Saved entries

-- Opening Marker --

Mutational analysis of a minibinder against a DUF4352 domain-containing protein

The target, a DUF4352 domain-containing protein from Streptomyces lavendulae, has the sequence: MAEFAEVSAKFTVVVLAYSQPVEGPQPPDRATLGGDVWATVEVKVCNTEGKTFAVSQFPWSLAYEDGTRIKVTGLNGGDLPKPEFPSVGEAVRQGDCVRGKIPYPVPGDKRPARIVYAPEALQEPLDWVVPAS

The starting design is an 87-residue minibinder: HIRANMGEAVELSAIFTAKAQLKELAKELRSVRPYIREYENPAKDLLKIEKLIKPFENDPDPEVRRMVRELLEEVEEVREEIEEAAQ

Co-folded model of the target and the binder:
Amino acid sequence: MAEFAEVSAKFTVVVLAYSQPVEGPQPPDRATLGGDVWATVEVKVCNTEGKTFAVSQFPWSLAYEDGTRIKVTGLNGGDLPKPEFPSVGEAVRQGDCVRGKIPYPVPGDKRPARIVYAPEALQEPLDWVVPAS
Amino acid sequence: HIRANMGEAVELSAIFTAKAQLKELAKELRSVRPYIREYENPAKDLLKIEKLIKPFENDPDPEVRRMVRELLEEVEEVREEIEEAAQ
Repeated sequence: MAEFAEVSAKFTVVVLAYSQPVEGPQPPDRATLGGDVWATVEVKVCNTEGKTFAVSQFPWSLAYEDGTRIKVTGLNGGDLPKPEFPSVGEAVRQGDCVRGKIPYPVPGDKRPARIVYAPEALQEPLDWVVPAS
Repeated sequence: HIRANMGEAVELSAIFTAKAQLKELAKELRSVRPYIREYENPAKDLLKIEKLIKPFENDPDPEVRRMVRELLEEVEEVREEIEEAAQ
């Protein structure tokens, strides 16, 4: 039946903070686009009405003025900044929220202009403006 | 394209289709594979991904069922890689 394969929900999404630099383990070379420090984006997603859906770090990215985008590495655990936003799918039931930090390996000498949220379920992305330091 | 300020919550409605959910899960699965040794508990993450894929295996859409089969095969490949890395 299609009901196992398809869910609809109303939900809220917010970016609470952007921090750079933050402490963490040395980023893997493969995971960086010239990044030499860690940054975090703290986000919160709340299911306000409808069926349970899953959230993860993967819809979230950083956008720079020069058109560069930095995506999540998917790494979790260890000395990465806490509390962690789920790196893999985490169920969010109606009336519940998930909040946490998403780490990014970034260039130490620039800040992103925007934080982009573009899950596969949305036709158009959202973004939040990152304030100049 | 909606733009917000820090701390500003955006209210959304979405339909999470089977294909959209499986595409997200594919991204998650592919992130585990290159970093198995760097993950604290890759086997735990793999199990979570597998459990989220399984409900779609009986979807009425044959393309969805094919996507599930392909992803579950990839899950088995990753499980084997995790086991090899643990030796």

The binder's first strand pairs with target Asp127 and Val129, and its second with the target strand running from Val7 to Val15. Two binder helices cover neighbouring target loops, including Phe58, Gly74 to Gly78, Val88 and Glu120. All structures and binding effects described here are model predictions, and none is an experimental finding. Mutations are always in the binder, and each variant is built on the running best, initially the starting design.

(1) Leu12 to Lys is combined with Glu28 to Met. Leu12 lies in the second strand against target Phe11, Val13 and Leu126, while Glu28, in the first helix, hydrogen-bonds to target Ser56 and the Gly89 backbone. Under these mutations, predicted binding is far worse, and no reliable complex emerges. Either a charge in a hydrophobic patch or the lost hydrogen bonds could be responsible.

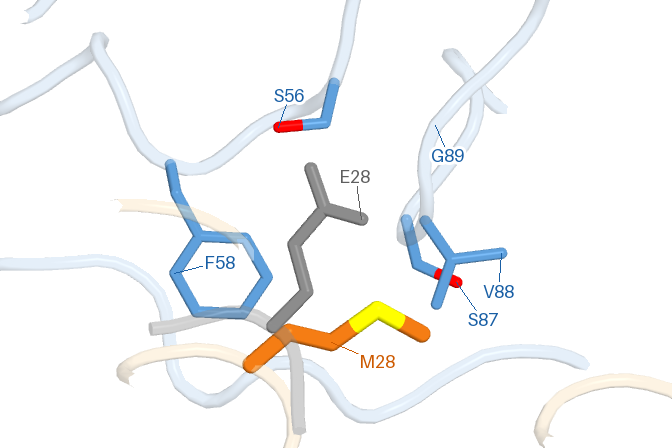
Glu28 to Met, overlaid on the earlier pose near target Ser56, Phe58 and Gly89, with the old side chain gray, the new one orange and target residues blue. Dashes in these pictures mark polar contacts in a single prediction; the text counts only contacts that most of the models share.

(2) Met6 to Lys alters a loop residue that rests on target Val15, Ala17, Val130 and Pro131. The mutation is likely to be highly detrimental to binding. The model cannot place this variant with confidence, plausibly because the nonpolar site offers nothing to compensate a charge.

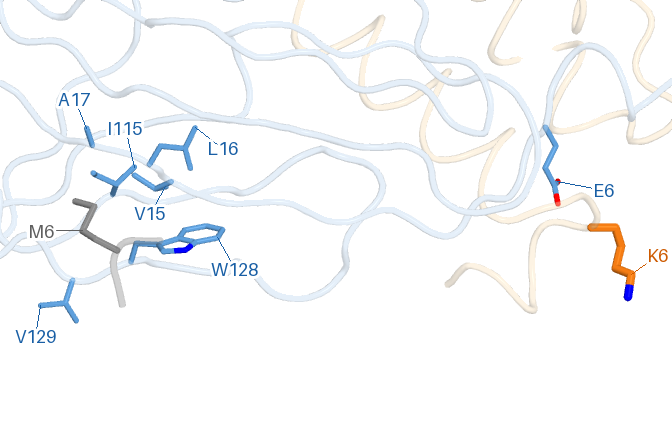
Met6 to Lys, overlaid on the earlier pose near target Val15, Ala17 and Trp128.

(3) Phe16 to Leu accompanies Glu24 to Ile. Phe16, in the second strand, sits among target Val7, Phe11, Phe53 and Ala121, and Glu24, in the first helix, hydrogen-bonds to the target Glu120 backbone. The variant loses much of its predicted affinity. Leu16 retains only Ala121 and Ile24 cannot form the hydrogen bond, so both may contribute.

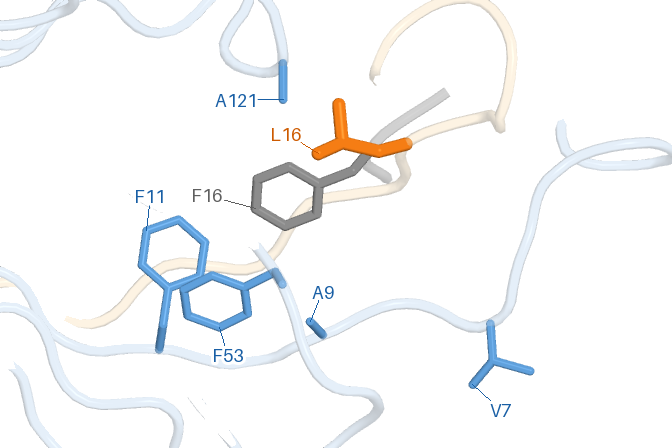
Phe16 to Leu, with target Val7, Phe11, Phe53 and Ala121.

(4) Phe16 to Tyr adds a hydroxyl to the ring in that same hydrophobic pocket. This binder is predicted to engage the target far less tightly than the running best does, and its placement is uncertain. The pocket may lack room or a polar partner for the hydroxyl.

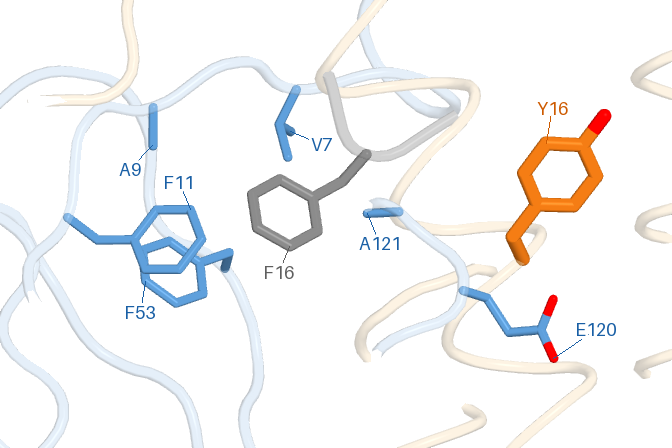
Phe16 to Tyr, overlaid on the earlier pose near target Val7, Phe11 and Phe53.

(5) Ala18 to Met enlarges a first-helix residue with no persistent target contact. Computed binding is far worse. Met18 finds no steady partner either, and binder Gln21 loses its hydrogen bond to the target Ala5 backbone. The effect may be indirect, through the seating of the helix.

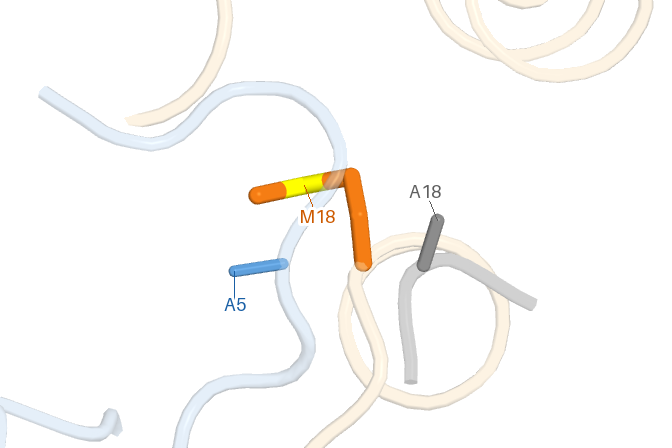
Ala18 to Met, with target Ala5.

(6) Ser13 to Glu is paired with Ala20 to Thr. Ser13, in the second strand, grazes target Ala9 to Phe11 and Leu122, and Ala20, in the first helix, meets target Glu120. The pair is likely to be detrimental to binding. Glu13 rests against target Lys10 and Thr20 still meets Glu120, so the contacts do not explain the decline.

-- Closing Marker --

### What you are asked to do
In the records above, collect each line with "loses".

### Solved exercise
(3) Phe16 to Leu accompanies Glu24 to Ile. Phe16, in the second strand, sits among target Val7, Phe11, Phe53 and Ala121, and Glu24, in the first helix, hydrogen-bonds to the target Glu120 backbone. The variant loses much of its predicted affinity. Leu16 retains only Ala121 and Ile24 cannot form the hydrogen bond, so both may contribute.
(5) Ala18 to Met enlarges a first-helix residue with no persistent target contact. Computed binding is far worse. Met18 finds no steady partner either, and binder Gln21 loses its hydrogen bond to the target Ala5 backbone. The effect may be indirect, through the seating of the helix.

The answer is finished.